Shih-Wei Wu -- Research

Shih-Wei Wu, PhD

I will be a postdoc fellow working with Antonio Rangel and John O'Doherty at the California Institute of Technology starting September 2008.

PhD student, 2003-2008
Cognition and Perception, Department of Psychology
New York University
shihwei[at]nyu.edu

Click here for my CV (html) or [pdf version]

We investigated how humans trade off between speed and accuracy in tasks where the monetary gains for hitting the target drastically decreased over time. To plan the movements optimally, the subjects not only had to take into account the decreasing rewards, but the knowledge of his/her own speed-accuracy tradeoff. We found that humans typically plan movement time that came close to maximizing the expected gain. While subjects selected near-optimal performance, we also observed slight but consistent slowness in their movement compared to optimal.

Movement planning under risk

It has long been thought that the goal of movement planning is to minimize variability or cost of the movements. While variability minimization is crucial, the costs and benefits associted with actions is another important variable to consider. How humans take into account sensorimotor uncertainty and the gain-loss structure in the environment when planning movements and whether they can do so optimally have been the focus of my research.

We have shown that in motor tasks where explicit costs and benefits are implemented the subjects essentially are choosing among lotteries (See Maloney et al., 2007 for extended discussion). In other words, it is a form of decision making under risk. What distinguishes motor from 'classical' decision task is how the probability information is obtained. While probability is explicitly given in classical lottery tasks, this is not the case in motor lottery tasks. Facing a motor lottery, subjects have to infer probability by taking into account his/her sensorimotor uncertainty.

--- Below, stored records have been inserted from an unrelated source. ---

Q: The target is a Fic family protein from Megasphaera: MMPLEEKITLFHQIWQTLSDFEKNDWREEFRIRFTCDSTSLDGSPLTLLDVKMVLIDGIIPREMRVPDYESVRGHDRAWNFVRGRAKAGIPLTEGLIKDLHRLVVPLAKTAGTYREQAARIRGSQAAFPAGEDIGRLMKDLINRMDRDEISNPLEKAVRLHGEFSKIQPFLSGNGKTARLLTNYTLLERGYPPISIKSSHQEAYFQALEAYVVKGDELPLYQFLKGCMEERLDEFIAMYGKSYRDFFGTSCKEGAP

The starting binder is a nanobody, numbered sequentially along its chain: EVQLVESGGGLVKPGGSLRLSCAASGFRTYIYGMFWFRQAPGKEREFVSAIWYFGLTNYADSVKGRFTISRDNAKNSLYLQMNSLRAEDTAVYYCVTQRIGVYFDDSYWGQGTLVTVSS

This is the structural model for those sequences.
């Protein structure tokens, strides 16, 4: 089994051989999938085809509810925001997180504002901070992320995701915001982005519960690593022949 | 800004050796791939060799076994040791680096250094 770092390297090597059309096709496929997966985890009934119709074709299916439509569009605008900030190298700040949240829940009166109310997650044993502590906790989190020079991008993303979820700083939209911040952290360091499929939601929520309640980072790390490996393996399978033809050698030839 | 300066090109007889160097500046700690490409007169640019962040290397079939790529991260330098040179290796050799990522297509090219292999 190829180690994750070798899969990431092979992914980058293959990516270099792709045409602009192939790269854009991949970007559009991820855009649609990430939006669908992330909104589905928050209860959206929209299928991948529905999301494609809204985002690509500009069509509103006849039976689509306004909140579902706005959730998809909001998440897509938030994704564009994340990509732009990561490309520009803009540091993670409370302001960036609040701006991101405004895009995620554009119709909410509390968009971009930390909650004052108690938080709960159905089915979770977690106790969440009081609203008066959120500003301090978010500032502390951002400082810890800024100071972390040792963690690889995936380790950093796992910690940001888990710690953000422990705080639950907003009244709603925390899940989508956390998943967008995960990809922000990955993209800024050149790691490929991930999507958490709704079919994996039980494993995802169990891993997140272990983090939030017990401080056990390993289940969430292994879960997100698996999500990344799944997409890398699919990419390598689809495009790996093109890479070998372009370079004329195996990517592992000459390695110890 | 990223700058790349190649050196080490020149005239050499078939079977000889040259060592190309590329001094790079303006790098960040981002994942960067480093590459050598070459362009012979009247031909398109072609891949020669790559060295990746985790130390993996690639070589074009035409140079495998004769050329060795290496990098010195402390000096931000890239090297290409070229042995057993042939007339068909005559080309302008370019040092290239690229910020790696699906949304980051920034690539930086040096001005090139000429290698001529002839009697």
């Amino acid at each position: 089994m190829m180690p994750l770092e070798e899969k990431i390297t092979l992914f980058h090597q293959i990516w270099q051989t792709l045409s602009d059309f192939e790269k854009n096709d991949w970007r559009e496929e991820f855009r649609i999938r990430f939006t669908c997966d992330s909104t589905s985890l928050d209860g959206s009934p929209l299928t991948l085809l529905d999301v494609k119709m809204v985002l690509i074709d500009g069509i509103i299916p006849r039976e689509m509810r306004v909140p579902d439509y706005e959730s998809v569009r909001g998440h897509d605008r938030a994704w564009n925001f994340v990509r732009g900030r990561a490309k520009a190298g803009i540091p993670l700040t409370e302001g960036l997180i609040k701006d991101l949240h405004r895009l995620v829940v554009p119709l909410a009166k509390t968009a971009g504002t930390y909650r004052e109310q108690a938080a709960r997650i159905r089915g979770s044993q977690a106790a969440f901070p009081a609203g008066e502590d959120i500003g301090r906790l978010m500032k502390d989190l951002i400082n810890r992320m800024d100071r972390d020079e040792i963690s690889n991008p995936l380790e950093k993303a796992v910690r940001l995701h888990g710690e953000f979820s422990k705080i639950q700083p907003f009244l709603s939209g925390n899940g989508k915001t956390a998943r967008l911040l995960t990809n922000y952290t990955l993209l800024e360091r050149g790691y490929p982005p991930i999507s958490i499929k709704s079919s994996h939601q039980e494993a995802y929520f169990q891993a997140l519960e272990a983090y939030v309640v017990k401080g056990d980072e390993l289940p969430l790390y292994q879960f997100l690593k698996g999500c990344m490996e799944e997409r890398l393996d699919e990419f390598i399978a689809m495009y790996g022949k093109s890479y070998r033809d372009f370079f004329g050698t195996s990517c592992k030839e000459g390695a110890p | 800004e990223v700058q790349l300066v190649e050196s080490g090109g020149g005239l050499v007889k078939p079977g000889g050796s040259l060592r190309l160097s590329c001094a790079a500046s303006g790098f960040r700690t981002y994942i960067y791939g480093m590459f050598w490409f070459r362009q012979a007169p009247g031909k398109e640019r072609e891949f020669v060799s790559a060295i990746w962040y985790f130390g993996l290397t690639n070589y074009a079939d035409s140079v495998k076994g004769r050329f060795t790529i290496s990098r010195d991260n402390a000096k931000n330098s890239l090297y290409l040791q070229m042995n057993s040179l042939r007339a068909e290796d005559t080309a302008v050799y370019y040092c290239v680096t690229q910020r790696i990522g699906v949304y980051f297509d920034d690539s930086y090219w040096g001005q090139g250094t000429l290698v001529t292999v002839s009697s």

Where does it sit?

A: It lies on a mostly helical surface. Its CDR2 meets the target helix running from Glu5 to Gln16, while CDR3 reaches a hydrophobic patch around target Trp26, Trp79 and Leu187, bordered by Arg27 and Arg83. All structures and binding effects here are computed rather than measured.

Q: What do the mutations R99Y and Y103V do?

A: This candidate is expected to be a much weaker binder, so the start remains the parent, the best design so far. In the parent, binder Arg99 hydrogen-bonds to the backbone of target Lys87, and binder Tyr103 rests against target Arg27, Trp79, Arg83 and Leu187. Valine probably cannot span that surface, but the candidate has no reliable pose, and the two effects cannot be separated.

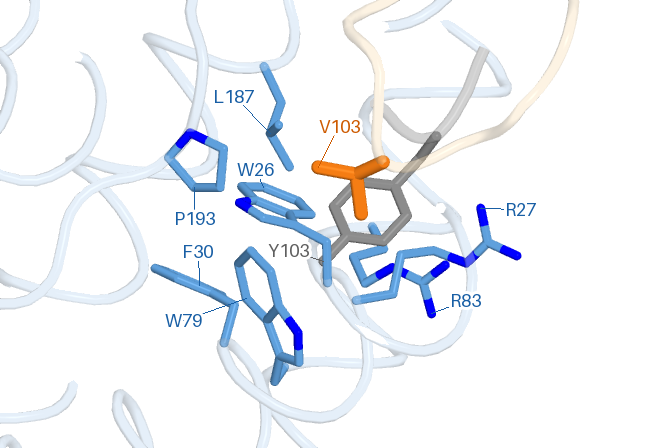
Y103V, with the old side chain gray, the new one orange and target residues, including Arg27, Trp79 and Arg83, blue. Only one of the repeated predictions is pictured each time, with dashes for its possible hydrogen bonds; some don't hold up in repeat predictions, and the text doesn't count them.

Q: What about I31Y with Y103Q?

When facing equivlant tasks, how does the brain represent probability information and use it to guide choice? In an ongoing study (with my advisor Larry Maloney and Mauricio Delgado), we explicitly estimate the distortions of probability in both motor lottery tasks and classical lottery tasks. Those estimates would allow us to better map out the neural correlates involved in subjective probability transformation. We seek to address whether the distortion or transformation of probability information between different choice modalities arises from a common neural system.

This is a study where we implemented asymmetric loss structure to the environment. One of the task configurations is shown here. In a rapid pointing task, subjects earned 40 points if he hit within the green circle, lost 10 points for hitting the blue, and lost 50 for hitting the red. The expected gain landscape (filled contour) is superimposed. The maximum expected gain (organge dot) is located within the intersection of the reward and one of the penalty regions.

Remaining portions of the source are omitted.